Несть числа источникам, красноречиво рассказывающим, как в самые разные эпохи русский человек, получив в свои руки любую мало-мальскую власть, перестаёт сдерживать свои страсти, а их жертвой становятся те, кто от него так или иначе зависит. Возможность над кем-то властвовать – едва ли не верхушка русской пирамиды социальных ценностей. Естественно, что в таком обществе возрастает роль государственного принуждения, которое является плодом той же примитивной «силовой» культуры и потому не слишком способно к внутреннему самоограничению. Поразительно, однако, что при этом тотальном «властецентризме» столь слабы попытки нижестоящих ограничить властные возможности верховного правителя – как правило, его первенство беспрекословно признаётся, но с тем, чтобы и у бесправных подчинённых были свои бесправные подчинённые, а у тех – свои, и т. д. Понятно, что такая «лестница доминирования» вообще присуща человечеству как виду, но всё же западная цивилизация создала некоторые важные механизмы для её ограничения, в русском же случае эти механизмы работают ниже всякой критики.

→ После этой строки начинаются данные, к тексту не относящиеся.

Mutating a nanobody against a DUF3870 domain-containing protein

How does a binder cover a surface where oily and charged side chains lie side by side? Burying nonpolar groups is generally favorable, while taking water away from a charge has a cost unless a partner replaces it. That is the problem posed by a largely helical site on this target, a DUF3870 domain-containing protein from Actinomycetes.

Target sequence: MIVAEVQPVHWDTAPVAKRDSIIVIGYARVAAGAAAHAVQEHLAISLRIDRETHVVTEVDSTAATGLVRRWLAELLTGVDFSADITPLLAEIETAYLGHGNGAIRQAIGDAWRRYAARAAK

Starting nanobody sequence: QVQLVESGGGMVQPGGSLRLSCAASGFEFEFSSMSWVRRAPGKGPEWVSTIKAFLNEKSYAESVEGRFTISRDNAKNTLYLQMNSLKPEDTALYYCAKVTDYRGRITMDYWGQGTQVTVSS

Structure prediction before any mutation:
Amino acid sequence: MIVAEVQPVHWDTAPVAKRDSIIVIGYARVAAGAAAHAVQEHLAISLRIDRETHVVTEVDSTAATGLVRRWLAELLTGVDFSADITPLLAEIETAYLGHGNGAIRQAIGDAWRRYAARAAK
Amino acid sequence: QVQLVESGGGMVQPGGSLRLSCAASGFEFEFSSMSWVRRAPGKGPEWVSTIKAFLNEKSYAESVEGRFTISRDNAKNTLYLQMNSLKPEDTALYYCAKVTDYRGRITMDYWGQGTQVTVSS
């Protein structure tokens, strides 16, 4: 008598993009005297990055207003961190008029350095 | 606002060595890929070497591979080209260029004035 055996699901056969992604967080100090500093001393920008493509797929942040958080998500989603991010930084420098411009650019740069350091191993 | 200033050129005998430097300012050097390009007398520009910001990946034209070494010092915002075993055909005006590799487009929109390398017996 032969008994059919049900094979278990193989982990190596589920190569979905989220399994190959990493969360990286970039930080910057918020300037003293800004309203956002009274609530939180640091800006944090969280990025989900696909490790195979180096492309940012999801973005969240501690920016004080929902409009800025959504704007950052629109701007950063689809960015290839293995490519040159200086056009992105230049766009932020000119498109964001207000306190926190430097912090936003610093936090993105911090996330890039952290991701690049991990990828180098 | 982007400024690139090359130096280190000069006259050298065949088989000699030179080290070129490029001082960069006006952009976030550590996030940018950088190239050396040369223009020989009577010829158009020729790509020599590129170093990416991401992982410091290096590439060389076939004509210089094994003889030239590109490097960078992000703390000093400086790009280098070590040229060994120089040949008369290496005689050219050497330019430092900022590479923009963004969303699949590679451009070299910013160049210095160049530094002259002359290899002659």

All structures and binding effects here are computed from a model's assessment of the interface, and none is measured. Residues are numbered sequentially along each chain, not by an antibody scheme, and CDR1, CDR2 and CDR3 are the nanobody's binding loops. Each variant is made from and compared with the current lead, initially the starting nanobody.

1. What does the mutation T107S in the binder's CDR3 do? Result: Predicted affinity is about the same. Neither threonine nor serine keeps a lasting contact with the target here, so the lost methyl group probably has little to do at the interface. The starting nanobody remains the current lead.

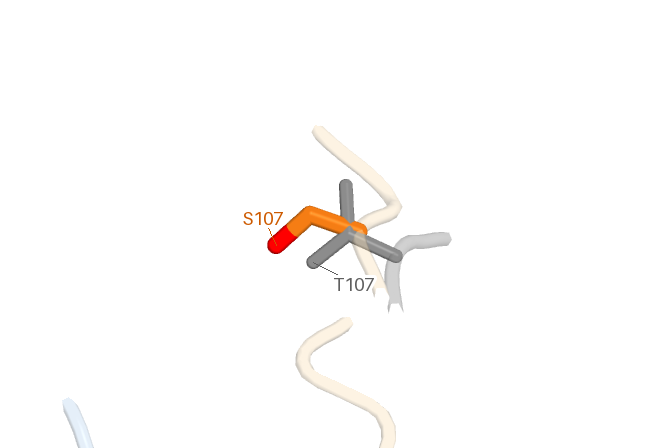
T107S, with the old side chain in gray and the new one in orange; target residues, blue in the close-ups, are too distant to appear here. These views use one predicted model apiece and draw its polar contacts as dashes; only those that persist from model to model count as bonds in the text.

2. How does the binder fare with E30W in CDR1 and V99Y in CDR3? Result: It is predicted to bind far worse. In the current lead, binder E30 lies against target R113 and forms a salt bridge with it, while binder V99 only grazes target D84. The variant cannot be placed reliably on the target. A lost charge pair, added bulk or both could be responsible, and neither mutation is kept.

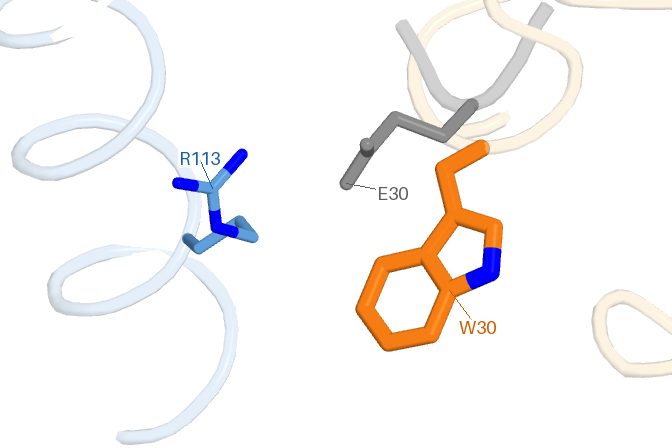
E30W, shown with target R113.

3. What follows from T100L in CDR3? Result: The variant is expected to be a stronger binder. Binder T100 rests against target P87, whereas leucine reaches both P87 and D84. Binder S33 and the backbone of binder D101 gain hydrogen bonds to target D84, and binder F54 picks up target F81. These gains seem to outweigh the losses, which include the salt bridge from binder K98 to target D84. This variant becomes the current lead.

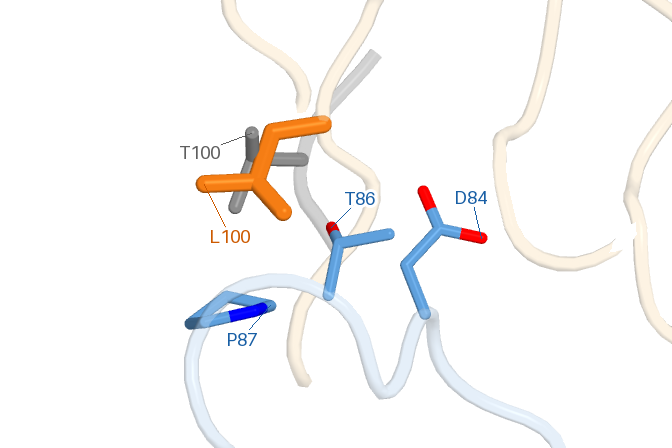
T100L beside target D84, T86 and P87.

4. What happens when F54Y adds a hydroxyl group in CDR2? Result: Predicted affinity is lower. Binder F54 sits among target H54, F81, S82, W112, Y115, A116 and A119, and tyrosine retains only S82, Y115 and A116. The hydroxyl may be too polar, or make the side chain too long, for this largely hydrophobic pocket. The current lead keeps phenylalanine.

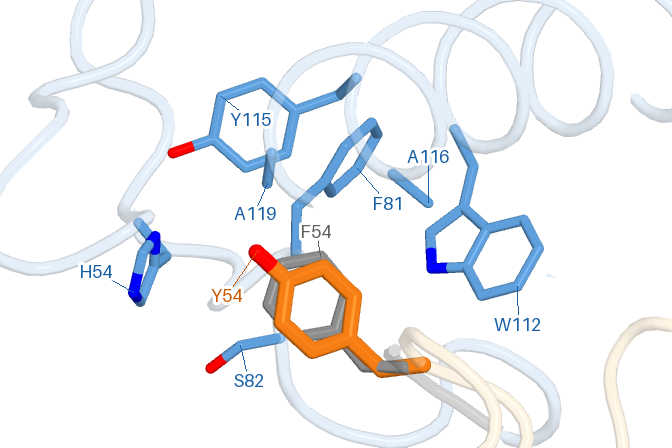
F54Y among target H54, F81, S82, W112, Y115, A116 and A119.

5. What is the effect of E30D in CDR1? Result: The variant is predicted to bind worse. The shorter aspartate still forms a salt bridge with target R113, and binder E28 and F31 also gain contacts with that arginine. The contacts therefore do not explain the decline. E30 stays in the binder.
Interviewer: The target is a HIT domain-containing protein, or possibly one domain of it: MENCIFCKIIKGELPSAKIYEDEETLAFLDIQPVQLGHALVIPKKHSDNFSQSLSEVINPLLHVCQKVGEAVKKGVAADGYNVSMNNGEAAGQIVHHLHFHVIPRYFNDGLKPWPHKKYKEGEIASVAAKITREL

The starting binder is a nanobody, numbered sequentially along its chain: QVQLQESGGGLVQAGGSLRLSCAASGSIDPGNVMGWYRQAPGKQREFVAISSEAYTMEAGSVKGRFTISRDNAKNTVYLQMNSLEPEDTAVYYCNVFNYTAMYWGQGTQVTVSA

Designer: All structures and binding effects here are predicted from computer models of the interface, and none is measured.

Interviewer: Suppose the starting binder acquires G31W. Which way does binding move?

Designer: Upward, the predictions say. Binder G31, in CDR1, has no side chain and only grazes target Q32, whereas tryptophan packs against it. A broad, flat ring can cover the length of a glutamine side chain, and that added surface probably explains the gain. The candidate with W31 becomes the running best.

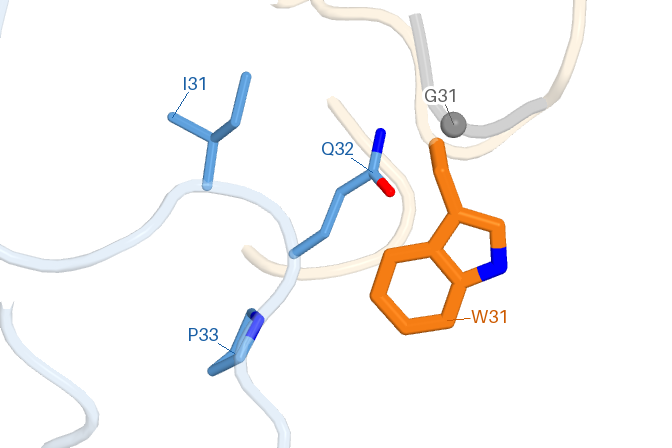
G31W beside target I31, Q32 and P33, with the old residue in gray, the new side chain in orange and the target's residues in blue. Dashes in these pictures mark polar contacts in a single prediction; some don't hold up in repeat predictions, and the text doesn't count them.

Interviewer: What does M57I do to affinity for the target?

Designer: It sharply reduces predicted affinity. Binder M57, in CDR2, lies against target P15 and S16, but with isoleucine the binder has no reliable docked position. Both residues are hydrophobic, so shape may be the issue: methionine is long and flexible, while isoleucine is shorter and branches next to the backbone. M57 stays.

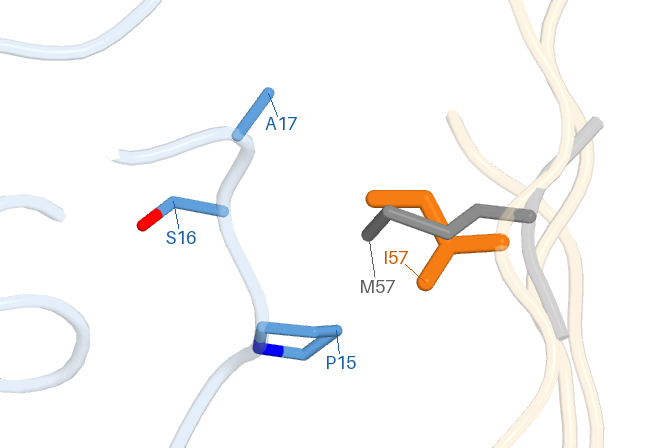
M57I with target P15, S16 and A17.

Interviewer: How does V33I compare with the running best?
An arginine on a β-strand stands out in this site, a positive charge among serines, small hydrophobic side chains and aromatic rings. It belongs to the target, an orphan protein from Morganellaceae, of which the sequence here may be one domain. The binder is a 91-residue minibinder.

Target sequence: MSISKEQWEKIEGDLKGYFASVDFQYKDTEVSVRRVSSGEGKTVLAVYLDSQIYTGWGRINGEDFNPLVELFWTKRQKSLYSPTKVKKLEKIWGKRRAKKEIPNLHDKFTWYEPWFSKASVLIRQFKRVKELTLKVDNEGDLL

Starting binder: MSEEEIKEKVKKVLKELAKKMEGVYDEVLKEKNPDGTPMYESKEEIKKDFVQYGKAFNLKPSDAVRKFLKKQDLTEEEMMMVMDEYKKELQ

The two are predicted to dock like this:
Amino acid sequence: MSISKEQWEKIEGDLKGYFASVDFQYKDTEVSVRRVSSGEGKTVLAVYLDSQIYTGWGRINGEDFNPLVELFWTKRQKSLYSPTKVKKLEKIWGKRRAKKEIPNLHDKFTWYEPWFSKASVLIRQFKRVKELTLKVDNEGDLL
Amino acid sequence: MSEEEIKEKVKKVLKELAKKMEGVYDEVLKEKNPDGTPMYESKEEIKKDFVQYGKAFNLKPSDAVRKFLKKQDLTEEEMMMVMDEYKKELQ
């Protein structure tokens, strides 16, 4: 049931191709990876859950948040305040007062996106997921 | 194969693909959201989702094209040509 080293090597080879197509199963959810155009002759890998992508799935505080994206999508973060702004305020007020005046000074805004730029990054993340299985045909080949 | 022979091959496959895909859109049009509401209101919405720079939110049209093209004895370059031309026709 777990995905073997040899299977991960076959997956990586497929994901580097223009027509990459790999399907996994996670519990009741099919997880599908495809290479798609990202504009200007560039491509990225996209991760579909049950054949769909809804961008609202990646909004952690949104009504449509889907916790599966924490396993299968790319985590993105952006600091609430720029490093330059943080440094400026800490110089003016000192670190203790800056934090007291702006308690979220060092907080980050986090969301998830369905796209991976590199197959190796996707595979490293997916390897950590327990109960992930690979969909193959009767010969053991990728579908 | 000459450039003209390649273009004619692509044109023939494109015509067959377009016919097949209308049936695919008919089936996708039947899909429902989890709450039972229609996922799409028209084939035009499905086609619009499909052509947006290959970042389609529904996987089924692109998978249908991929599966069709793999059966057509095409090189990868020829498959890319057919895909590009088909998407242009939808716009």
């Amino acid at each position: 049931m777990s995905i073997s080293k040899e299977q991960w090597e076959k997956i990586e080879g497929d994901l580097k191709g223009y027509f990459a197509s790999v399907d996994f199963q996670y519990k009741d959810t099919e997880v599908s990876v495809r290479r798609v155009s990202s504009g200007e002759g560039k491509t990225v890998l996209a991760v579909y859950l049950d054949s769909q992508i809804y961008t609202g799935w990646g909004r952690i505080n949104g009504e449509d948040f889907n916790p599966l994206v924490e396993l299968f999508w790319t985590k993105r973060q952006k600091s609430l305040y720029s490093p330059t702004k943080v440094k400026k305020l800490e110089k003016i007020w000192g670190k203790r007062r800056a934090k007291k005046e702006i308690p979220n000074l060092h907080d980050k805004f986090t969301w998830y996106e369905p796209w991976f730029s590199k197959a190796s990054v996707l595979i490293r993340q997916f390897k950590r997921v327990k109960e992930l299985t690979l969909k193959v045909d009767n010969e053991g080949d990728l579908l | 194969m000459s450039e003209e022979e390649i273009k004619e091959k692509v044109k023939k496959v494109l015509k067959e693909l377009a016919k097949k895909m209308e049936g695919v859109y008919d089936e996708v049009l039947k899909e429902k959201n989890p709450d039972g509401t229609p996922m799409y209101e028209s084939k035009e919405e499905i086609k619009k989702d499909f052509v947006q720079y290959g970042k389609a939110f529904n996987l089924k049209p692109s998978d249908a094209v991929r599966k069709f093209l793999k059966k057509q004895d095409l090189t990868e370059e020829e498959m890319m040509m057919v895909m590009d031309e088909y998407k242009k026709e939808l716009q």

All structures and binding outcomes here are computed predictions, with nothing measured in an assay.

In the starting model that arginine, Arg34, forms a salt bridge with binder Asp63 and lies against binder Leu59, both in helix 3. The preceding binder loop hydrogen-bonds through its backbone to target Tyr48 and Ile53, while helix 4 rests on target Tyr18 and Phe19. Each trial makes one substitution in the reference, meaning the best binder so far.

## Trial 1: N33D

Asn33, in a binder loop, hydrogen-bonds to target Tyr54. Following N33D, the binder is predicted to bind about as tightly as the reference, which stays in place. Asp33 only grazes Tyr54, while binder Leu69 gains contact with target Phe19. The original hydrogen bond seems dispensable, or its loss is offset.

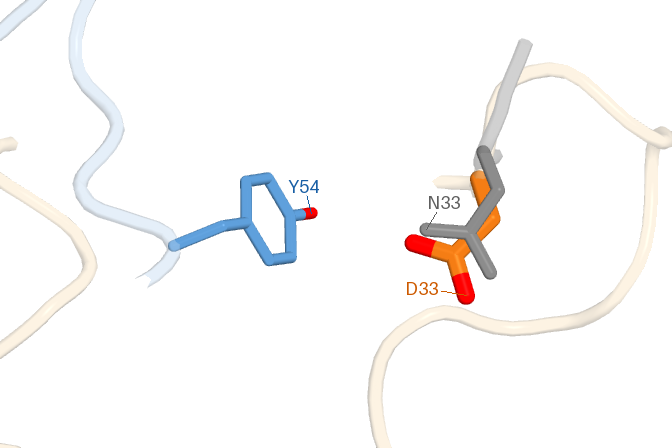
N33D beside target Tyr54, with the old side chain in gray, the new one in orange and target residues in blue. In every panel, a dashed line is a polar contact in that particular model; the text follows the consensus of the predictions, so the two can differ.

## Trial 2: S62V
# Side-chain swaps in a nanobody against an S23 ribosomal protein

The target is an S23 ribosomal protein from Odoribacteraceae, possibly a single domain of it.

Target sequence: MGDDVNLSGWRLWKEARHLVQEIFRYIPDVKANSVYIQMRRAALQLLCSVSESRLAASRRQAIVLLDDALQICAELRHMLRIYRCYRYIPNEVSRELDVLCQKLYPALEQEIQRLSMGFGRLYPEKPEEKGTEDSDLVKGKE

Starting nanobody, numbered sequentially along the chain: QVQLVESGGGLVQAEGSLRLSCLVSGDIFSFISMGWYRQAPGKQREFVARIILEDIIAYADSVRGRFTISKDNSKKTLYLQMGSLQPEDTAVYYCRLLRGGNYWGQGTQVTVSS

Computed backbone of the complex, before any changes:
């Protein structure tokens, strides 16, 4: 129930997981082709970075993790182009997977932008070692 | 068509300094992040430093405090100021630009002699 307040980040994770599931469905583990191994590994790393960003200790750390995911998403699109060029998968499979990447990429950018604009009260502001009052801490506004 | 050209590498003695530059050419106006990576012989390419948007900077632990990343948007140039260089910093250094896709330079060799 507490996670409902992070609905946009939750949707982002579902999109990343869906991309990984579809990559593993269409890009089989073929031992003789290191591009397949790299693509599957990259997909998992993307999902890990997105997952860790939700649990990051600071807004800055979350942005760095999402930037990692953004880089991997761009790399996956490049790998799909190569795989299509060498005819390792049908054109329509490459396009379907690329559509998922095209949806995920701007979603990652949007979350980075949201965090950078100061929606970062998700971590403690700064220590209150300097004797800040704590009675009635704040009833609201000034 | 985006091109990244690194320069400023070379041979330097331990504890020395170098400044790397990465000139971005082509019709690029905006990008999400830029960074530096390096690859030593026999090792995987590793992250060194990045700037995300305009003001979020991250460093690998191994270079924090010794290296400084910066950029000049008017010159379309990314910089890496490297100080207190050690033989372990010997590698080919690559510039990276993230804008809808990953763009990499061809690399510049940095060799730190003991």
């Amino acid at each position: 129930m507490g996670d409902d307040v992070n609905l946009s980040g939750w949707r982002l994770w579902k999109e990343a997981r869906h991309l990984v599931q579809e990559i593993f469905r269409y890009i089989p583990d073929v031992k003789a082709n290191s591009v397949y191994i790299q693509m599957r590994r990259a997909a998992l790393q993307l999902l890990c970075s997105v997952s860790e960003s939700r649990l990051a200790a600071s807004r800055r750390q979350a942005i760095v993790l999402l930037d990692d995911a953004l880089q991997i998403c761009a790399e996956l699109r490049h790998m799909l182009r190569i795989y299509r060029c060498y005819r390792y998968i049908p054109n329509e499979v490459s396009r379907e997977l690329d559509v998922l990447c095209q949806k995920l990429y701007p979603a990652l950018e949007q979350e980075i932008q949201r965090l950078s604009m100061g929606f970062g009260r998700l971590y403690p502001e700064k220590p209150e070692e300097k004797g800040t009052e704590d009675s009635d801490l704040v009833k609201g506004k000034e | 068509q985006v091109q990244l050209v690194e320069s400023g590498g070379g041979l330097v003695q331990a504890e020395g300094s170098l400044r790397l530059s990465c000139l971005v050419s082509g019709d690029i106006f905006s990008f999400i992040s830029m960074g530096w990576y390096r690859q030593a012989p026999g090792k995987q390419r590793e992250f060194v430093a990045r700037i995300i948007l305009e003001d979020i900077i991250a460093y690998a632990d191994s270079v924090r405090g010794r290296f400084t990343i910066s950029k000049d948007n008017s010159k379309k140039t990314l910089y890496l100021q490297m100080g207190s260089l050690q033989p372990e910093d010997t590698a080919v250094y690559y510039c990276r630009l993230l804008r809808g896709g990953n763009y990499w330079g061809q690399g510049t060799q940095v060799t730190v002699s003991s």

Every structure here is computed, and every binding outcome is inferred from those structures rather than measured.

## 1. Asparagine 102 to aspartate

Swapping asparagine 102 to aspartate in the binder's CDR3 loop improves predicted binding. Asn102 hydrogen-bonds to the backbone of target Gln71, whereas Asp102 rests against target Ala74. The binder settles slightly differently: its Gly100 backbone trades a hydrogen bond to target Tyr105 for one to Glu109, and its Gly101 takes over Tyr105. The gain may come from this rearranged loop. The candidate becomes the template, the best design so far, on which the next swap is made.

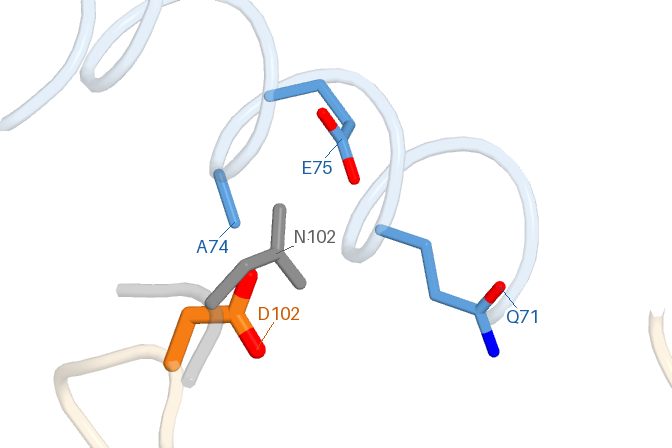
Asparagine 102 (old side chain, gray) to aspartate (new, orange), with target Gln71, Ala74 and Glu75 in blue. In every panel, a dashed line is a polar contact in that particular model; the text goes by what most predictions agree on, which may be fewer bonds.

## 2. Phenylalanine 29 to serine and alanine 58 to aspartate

Не так просто ответить на знаменитый вопрос барона Сигизмунда Герберштейна, возникший у него при наблюдении московских порядков XVI столетия: «…то ли народ по своей грубости нуждается в государе-тиране, то ли от тирании государя сам народ становится таким грубым, бесчувственным и жестоким». С одной стороны, «варварская» культура порождает соответствующий тип власти, с другой – такая власть обязательно будет вытаптывать любые, самые слабые ростки её институциональных ограничений, любые формы общественной самоорганизации. И этот замкнутый круг очень сложно (если вообще возможно) разорвать. Западное влияние накладывалось на московскую «матрицу», но внутрь неё проникало слабо и к моменту крушения Российской империи определяло ментальность слишком тонкого слоя населения. В связи с этим утверждение одного из ведущих современных российских историков, что путь России «от традиции к модерну» был «успешным» и «нормальным»[76], мне представляется более чем спорным.
Есть все основания думать, что невыработанность русского «легалистского сознания» изрядно помогла ордынской деформации. Когда фактический ограничитель княжеской власти – вече – перестал действовать, московский государь стал неограниченным правителем по праву сильного, аргументов против которого в «нормативном словаре» (К. Скиннер) русской культуры было явно недостаточно. Отсутствие юридического фундамента не могло не сказаться и на складывании отношений между великокняжеской властью и боярством в процессе развития вотчинного землевладения. Последнее на Северо-Востоке до монгольского нашествия, видимо, не успело сложиться, во всяком случае – как массовое явление. Боярские свободы основывались на связях с городскими общинами и исчезли вместе с вечевыми вольностями. Система боярских вотчин возникает лишь в XIV в., изначально находясь в сильнейшей зависимости от княжеской власти, и не получает «легального» оформления, подобного феодальным договорам сеньоров и вассалов в Западной Европе, когда оговариваются не только обязанности, но и права последних.